What needs to be done: The expected answer is the set of lines in the data below between the line holding "# A minibinder" and the line holding "The predicted pose", inclusive, written out exactly.
★ ★ ★ ★ ★ ★ ★
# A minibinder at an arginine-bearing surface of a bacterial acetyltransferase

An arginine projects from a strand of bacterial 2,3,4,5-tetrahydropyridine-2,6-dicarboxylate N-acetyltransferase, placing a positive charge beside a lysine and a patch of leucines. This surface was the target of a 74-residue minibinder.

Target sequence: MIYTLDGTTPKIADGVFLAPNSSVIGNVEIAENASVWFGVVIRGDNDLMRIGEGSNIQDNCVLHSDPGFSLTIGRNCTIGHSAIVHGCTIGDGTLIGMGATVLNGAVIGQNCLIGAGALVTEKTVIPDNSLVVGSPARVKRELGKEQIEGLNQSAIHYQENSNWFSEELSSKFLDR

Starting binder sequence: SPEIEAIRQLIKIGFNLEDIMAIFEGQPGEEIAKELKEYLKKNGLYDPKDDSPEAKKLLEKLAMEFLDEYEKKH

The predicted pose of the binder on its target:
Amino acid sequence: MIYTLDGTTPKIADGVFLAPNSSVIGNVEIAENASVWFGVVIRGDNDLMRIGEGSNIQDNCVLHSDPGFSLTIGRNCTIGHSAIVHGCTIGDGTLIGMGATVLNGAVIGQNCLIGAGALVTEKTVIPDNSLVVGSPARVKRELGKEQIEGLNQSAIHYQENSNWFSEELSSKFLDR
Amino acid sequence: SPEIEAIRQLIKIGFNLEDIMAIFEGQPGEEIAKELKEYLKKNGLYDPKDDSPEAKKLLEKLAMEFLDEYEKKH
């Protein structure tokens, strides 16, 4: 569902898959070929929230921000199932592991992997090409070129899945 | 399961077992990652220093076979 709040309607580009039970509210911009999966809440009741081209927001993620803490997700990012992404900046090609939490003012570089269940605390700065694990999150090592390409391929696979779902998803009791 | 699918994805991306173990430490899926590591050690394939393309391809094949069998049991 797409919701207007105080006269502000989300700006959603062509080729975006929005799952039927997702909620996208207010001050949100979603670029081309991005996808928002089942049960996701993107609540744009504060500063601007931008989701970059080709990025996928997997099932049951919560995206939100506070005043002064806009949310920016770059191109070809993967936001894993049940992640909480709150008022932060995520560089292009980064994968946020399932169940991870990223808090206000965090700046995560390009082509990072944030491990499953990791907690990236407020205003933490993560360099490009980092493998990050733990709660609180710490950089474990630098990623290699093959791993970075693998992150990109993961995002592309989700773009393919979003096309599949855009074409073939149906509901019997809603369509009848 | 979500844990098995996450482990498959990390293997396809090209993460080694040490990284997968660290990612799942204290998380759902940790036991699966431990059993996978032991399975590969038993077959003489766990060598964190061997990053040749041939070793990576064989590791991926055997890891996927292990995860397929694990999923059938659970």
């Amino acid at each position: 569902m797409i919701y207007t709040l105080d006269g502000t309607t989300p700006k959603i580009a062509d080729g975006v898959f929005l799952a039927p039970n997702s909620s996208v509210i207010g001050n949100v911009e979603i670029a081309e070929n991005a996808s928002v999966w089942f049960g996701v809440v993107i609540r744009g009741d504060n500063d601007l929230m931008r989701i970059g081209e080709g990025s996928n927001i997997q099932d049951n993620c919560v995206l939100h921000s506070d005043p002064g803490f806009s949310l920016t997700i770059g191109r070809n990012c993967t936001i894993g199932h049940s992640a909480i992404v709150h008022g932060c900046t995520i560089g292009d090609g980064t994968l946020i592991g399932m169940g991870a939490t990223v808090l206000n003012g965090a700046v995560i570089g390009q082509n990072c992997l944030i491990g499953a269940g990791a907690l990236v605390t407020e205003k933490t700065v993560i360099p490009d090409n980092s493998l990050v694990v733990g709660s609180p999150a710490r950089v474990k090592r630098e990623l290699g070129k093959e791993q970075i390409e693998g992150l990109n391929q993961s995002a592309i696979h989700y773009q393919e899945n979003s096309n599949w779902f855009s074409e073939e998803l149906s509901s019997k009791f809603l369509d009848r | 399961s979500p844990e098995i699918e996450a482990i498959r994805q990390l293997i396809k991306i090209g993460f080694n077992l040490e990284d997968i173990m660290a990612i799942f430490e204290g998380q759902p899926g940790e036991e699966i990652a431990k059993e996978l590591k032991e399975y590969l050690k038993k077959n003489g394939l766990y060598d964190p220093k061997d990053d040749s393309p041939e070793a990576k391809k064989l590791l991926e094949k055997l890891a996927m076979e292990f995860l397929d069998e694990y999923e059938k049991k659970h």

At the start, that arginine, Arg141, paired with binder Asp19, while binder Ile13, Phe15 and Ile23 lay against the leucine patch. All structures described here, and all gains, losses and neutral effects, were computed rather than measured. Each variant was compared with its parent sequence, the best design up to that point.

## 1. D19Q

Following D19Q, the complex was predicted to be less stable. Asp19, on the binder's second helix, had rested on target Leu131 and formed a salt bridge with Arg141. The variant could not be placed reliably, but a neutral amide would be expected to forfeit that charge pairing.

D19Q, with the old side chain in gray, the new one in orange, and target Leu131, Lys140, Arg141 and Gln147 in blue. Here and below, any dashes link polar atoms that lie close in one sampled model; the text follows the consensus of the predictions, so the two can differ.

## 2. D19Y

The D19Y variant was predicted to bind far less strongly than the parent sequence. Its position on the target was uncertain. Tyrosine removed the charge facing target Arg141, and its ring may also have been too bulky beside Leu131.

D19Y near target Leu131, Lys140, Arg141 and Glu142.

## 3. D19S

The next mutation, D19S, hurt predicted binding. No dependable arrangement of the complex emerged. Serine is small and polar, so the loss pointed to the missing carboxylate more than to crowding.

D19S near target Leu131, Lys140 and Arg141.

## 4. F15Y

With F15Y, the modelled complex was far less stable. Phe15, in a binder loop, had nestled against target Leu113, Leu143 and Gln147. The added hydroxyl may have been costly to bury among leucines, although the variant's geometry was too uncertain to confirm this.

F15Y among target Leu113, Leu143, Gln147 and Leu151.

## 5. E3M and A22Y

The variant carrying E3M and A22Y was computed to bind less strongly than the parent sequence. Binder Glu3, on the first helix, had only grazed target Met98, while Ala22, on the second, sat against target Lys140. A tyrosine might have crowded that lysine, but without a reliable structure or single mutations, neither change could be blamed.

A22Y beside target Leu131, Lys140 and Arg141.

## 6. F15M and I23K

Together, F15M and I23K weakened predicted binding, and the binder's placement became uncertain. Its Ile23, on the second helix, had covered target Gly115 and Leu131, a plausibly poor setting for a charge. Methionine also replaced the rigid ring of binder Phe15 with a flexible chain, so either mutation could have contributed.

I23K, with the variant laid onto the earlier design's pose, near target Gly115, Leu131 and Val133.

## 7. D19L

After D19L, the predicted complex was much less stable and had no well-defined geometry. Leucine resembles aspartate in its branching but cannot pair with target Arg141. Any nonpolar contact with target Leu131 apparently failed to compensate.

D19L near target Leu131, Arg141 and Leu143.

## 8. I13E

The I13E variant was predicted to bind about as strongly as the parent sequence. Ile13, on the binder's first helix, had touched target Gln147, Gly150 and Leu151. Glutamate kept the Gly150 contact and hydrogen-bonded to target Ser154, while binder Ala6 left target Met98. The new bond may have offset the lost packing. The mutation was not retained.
★ ★ ★ ★ ★ ★ ★
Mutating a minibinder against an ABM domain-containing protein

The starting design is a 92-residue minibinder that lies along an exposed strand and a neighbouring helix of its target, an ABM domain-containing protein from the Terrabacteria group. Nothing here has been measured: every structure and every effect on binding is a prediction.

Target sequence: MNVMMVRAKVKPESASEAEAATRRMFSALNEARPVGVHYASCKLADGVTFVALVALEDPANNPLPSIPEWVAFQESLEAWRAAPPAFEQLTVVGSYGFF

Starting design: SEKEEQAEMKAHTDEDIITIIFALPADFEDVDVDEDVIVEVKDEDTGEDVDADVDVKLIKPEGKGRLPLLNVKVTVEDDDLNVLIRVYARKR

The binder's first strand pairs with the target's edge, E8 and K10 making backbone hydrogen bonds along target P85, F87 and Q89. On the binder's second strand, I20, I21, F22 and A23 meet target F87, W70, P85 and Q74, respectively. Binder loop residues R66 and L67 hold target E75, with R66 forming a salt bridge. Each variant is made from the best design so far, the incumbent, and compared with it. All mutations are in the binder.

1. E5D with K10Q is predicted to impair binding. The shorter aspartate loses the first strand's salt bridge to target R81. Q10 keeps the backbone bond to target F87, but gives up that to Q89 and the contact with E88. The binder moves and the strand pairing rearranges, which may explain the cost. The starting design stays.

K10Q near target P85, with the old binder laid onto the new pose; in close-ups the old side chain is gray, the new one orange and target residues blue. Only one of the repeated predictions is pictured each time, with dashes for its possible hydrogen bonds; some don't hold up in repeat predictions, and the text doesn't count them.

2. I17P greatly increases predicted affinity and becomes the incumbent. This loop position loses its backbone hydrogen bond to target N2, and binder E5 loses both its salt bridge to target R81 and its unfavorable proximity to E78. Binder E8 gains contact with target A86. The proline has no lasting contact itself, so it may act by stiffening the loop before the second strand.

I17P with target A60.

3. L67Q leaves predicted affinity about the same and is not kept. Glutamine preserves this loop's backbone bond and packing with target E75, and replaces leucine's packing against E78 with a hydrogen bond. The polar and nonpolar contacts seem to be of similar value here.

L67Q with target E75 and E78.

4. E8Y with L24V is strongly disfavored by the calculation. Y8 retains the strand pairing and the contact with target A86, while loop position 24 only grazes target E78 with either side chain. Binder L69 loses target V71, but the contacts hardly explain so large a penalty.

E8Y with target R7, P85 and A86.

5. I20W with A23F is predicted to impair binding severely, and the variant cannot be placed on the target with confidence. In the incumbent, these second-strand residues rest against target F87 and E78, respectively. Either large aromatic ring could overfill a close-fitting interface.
★ ★ ★ ★ ★ ★ ★
Reply to the exercise:
# A minibinder at an arginine-bearing surface of a bacterial acetyltransferase

An arginine projects from a strand of bacterial 2,3,4,5-tetrahydropyridine-2,6-dicarboxylate N-acetyltransferase, placing a positive charge beside a lysine and a patch of leucines. This surface was the target of a 74-residue minibinder.

Target sequence: MIYTLDGTTPKIADGVFLAPNSSVIGNVEIAENASVWFGVVIRGDNDLMRIGEGSNIQDNCVLHSDPGFSLTIGRNCTIGHSAIVHGCTIGDGTLIGMGATVLNGAVIGQNCLIGAGALVTEKTVIPDNSLVVGSPARVKRELGKEQIEGLNQSAIHYQENSNWFSEELSSKFLDR

Starting binder sequence: SPEIEAIRQLIKIGFNLEDIMAIFEGQPGEEIAKELKEYLKKNGLYDPKDDSPEAKKLLEKLAMEFLDEYEKKH

The predicted pose of the binder on its target:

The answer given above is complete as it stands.